The new school will house several academic departments and interdisciplinary institutes. It will also be home to a “sustainability accelerator,” which, among other efforts, will award grants to researchers and others to develop new technologies in environmental sustainability and related arenas, advance new policies, and support partnerships.
John Doerr is a venture-capital investor who made his mark and much of his fortune as an early backer of Silicon Valley technology giants like Sun Microsystems, Amazon, and Google. Today he serves as chairman of the investment firm Kleiner Perkins, and his net worth stands at a little more than $9 billion.
Coming in third are Jackie and Mike Bezos, the mother and stepfather of Amazon founder Jeff Bezos. The couple gave the Fred Hutchinson Cancer Center $710.5 million through their Bezos Family Foundation to build 36 research labs and an additional large research facility. The grant will also support the cancer center’s clinical trials and immunotherapy research over the next 10 years.
The couple have been fairly low-profile philanthropists until recently. Yet Jackie Bezos has been closely involved in several nonprofit projects over the years. She created the Bezos Scholars Program at the Aspen Institute, the Aspen Challenge, and Students Rebuild, all of which are education programs for various age groups. Mike Bezos spent 32 years working as an engineer and manager with the oil and gas giant Exxon Mobil before retiring and turning his attention to the couple’s giving.
The gifts from the Doerrs and the Bezoses were followed by one from Warren Buffett. The revered 92-year-old investor gave stock valued at nearly $474.3 million to the Susan Thompson Buffett Foundation, a grantmaker Warren Buffett established in 1964 to manage the family’s charitable giving that was later renamed for his first wife, who died in 2004. The foundation supports women’s reproductive health and provides college scholarships for students in Nebraska, where the foundation is located.

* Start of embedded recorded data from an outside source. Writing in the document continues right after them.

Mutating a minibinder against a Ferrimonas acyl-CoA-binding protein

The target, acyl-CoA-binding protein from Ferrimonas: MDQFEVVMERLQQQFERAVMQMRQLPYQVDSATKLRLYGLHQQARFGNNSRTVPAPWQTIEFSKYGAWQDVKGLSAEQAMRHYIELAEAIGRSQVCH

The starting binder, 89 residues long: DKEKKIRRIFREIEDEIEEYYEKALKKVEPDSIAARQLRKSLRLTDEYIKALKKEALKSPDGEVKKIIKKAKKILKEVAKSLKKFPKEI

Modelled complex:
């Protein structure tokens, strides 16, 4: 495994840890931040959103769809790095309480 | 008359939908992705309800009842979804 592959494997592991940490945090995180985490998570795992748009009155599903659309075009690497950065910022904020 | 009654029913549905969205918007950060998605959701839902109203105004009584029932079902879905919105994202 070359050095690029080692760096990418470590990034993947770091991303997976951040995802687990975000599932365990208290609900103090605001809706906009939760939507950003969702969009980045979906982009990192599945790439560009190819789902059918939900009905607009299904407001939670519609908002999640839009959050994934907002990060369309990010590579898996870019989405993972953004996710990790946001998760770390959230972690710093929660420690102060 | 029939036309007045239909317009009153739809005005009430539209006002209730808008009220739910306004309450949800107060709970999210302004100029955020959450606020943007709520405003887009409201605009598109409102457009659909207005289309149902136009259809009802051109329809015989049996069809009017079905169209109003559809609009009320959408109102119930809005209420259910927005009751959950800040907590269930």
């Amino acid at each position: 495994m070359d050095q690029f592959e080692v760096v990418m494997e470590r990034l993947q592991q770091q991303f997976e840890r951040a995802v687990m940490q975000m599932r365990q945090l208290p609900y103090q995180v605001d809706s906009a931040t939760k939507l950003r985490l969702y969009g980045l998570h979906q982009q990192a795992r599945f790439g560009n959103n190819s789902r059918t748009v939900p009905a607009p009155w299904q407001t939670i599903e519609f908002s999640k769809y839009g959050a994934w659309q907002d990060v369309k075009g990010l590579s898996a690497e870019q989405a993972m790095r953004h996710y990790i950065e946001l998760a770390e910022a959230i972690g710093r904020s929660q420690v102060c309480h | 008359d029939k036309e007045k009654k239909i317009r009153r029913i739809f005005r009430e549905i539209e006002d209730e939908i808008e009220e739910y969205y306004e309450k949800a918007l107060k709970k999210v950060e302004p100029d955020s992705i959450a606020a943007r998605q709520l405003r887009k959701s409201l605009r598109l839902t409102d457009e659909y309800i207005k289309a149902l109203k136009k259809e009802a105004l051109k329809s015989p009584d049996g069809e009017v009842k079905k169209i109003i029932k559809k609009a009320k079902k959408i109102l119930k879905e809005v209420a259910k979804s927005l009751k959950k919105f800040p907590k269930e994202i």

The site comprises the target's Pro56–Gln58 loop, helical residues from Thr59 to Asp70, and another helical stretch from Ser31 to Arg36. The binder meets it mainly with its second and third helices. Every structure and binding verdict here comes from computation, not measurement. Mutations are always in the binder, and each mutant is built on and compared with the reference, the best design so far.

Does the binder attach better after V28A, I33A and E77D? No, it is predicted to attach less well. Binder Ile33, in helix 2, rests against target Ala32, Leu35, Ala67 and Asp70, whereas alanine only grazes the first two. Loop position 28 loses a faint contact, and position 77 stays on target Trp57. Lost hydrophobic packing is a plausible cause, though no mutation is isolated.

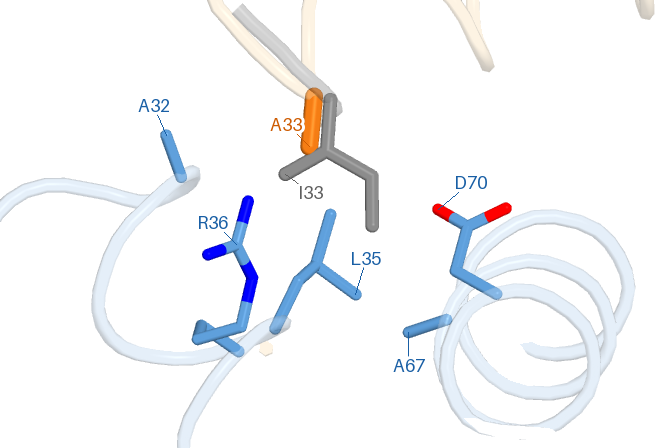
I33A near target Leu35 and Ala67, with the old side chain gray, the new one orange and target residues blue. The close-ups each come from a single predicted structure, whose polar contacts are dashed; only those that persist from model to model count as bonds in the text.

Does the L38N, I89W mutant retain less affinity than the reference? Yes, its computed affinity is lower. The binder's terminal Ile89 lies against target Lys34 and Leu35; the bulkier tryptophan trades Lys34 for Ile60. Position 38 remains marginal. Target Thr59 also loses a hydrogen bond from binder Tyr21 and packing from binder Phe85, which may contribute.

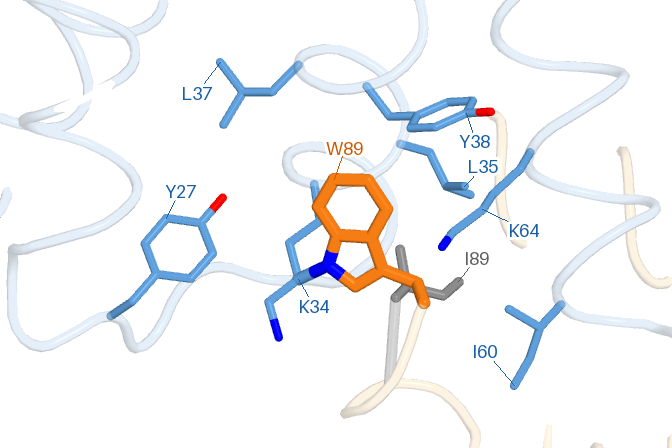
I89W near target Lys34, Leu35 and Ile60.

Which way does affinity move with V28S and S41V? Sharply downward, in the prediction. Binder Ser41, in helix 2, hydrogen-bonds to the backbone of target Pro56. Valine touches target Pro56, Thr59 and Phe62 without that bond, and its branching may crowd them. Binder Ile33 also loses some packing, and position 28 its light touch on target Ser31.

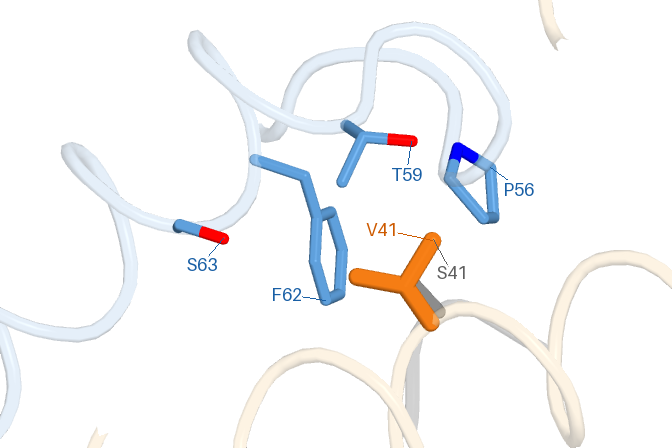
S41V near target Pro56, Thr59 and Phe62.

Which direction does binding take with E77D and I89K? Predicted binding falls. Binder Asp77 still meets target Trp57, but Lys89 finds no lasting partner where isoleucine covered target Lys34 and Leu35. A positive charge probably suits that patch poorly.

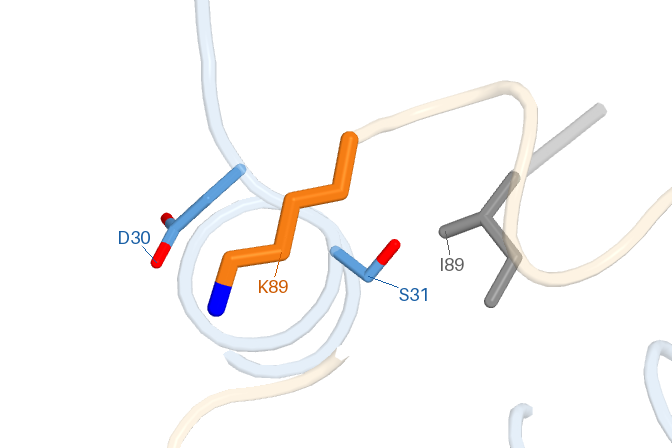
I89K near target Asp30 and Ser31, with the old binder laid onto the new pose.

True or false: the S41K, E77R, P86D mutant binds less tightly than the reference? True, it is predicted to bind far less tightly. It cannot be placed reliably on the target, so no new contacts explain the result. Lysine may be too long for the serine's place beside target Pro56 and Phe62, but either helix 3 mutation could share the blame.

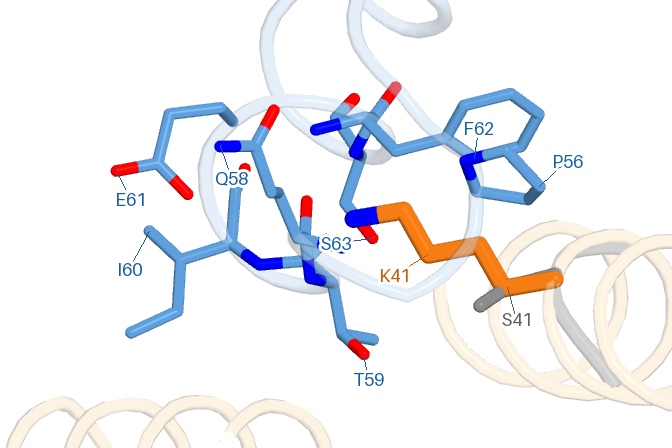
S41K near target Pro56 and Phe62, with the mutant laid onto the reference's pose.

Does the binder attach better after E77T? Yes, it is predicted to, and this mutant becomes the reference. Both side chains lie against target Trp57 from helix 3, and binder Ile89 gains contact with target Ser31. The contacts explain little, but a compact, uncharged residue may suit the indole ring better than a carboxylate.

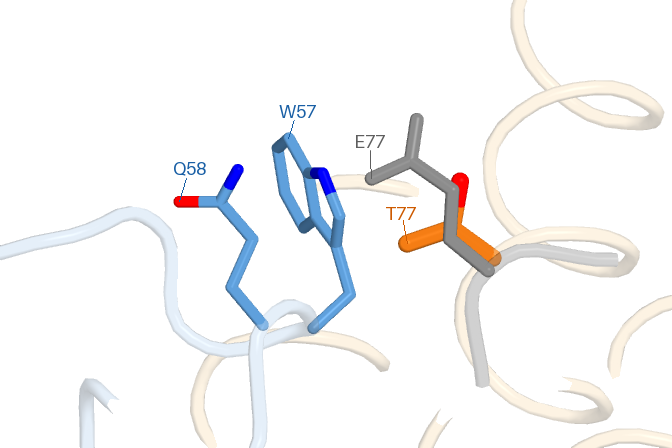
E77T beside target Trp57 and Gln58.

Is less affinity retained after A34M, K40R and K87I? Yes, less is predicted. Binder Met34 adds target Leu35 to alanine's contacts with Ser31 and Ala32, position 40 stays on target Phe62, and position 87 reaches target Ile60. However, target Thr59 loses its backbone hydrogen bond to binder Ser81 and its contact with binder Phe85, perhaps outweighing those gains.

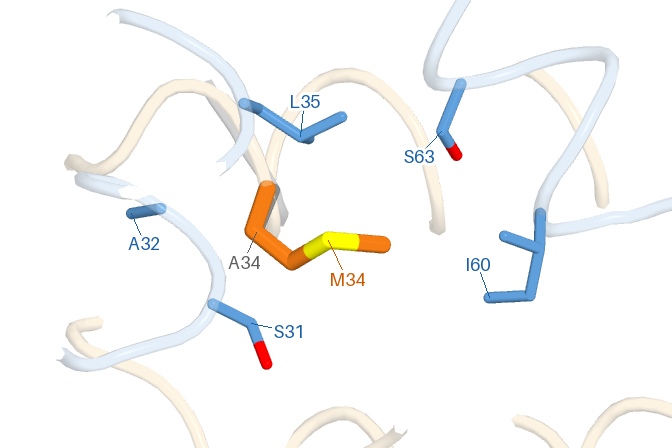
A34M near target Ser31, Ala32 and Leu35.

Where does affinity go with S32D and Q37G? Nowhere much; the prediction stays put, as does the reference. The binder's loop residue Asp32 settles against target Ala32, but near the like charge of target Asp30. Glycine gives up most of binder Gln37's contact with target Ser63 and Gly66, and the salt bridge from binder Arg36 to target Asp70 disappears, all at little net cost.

A representative for Buffett confirmed the gift was a special one-time contribution that Buffett decided to make in late November rather than one of the annual donations he makes to the Susan Thompson Buffett Foundation, and several other grantmakers, which are payments toward multibillion-dollar pledges he announced in 2006.

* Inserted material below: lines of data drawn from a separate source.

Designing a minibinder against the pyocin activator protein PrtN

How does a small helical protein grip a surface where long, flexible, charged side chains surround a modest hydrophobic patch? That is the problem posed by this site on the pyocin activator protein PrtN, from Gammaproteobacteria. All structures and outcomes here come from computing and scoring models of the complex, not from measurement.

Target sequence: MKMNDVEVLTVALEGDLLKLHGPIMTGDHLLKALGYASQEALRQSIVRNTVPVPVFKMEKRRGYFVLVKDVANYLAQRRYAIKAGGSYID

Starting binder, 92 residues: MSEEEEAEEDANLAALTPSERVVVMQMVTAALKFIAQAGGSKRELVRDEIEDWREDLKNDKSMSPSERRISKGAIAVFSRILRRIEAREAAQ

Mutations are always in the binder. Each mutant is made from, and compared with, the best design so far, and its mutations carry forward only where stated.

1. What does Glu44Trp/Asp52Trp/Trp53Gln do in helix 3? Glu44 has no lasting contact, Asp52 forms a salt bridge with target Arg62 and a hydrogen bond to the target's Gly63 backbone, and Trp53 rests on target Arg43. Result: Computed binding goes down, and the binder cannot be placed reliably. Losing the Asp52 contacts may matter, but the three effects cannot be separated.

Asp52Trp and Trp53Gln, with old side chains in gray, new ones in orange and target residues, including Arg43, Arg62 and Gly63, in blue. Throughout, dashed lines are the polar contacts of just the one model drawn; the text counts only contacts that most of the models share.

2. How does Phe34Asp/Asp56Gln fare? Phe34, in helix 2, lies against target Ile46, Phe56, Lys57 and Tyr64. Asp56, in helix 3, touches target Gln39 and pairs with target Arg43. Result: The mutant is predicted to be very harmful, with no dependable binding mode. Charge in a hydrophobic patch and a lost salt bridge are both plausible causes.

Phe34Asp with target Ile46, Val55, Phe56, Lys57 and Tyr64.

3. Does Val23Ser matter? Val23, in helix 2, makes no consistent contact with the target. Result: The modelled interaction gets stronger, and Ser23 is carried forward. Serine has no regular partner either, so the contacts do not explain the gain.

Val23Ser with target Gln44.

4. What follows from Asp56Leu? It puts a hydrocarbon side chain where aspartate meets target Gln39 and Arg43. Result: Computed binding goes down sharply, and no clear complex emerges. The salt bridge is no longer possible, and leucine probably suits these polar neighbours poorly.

The late Ruth DeYoung Kohler II comes in fifth on the list. The Kohler Co. heiress, who died in 2020 at 79, left a $440 million bequest to launch the Ruth Foundation for the Arts, a Milwaukee grantmaker that is devoted to supporting visual- and performing arts groups throughout the country. It plans to award about $20 million a year. Kohler was an avid arts supporter and ran the John Michael Kohler Arts Center in Sheboygan, Wisconsin, from 1972 to 2016.
Kohler II is followed by MacKenzie Scott, the novelist and Amazon co-founder, who gave $436 million to Habitat for Humanity International. The gift was unrestricted, as has been the case with most of Scott’s giving. When Habitat for Humanity officials announced the gift in March, they said they plan to use the money to tackle the global housing crisis and advocate for systemwide changes to increase fair access to low-cost housing for everyone.

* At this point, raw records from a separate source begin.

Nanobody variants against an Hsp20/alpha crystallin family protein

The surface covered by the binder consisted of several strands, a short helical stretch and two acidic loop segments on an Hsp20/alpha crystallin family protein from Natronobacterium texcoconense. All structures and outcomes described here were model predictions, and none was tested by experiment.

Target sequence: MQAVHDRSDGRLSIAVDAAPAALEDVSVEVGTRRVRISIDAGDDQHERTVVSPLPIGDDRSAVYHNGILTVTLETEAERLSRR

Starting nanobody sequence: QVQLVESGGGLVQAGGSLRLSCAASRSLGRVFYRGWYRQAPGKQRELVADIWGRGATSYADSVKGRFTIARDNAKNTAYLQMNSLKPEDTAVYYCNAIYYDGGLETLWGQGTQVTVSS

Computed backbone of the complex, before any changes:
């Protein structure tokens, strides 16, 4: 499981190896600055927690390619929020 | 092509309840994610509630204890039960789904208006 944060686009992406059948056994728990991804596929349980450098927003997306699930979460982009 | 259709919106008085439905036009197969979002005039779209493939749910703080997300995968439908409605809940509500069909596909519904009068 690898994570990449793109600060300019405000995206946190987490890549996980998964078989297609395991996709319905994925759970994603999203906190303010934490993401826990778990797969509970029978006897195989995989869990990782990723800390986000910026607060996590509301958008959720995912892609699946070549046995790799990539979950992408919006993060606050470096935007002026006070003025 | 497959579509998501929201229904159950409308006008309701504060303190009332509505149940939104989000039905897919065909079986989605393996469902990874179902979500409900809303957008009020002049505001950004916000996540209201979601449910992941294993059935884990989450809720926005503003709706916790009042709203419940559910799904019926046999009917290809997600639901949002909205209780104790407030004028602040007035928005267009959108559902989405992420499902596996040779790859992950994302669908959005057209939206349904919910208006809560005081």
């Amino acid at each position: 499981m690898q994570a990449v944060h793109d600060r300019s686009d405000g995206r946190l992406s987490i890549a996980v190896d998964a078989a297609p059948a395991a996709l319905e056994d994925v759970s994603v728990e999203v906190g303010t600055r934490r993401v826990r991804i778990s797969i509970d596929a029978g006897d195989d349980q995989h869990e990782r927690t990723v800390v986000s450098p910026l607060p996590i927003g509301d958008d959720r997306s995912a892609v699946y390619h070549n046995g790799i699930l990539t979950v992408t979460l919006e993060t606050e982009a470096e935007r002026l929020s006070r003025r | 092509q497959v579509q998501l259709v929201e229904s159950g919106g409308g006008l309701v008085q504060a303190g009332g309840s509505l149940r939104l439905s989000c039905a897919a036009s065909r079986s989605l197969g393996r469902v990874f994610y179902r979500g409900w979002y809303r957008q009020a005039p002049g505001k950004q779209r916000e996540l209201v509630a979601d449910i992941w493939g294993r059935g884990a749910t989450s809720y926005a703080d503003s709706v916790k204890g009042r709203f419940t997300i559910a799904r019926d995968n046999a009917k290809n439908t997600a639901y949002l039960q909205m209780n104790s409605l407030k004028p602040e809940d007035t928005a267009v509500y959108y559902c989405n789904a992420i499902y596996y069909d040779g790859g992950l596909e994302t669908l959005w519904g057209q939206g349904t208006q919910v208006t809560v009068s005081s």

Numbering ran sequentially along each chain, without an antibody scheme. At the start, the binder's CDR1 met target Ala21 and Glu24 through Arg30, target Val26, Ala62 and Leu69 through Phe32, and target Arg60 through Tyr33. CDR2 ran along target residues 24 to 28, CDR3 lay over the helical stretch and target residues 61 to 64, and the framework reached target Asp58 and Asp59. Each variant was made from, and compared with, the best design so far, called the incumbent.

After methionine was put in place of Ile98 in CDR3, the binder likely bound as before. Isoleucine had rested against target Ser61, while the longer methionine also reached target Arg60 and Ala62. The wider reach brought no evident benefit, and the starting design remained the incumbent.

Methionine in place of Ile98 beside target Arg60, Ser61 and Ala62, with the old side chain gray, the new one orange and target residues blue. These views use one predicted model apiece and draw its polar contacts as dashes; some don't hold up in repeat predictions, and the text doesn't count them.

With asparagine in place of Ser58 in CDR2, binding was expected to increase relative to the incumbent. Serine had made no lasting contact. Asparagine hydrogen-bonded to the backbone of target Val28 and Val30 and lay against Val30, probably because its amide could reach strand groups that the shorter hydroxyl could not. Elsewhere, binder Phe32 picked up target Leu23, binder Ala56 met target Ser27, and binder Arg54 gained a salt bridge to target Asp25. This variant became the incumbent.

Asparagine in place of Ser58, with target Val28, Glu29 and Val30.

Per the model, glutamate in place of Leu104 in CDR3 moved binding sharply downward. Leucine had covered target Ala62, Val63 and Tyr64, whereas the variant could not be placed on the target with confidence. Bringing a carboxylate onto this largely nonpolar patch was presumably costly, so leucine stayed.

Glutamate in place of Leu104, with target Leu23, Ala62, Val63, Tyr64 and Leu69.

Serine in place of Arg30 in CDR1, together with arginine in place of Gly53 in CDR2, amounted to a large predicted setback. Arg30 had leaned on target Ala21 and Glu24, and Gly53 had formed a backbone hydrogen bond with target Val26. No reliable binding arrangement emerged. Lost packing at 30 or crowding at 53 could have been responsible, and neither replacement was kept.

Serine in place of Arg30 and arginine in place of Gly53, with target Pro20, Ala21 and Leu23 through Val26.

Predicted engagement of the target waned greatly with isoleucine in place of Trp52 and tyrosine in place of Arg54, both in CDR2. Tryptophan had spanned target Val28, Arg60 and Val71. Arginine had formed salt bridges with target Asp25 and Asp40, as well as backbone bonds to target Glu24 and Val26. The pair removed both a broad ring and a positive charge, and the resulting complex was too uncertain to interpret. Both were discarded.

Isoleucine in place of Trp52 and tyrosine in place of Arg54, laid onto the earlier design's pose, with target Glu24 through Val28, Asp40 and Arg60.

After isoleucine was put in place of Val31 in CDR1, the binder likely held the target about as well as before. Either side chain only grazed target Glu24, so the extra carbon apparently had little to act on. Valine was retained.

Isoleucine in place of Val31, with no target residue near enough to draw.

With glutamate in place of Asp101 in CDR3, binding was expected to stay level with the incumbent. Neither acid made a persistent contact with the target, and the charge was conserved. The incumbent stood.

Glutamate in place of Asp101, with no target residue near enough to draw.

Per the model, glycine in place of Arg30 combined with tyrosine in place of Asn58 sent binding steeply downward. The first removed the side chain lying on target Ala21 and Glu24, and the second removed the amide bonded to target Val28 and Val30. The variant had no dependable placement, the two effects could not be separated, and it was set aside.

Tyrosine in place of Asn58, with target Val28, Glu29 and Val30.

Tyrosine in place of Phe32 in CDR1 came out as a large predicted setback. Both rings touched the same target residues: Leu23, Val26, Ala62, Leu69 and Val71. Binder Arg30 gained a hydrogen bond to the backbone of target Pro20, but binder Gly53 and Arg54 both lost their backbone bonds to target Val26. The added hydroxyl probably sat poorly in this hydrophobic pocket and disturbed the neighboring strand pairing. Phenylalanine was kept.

Two additional gifts from Scott – $281 million to Boys & Girls Clubs of America and $275 million to Planned Parenthood Federation of America – also landed on the list.
The Chronicle’s annual rankings are based on the 10 biggest publicly announced gifts. The tally does not include contributions of artwork or gifts from anonymous donors. In February, the Chronicle will unveil its annual ranking of the 50 biggest donors, a list based on individuals’ total contributions in 2022 rather than individual gifts.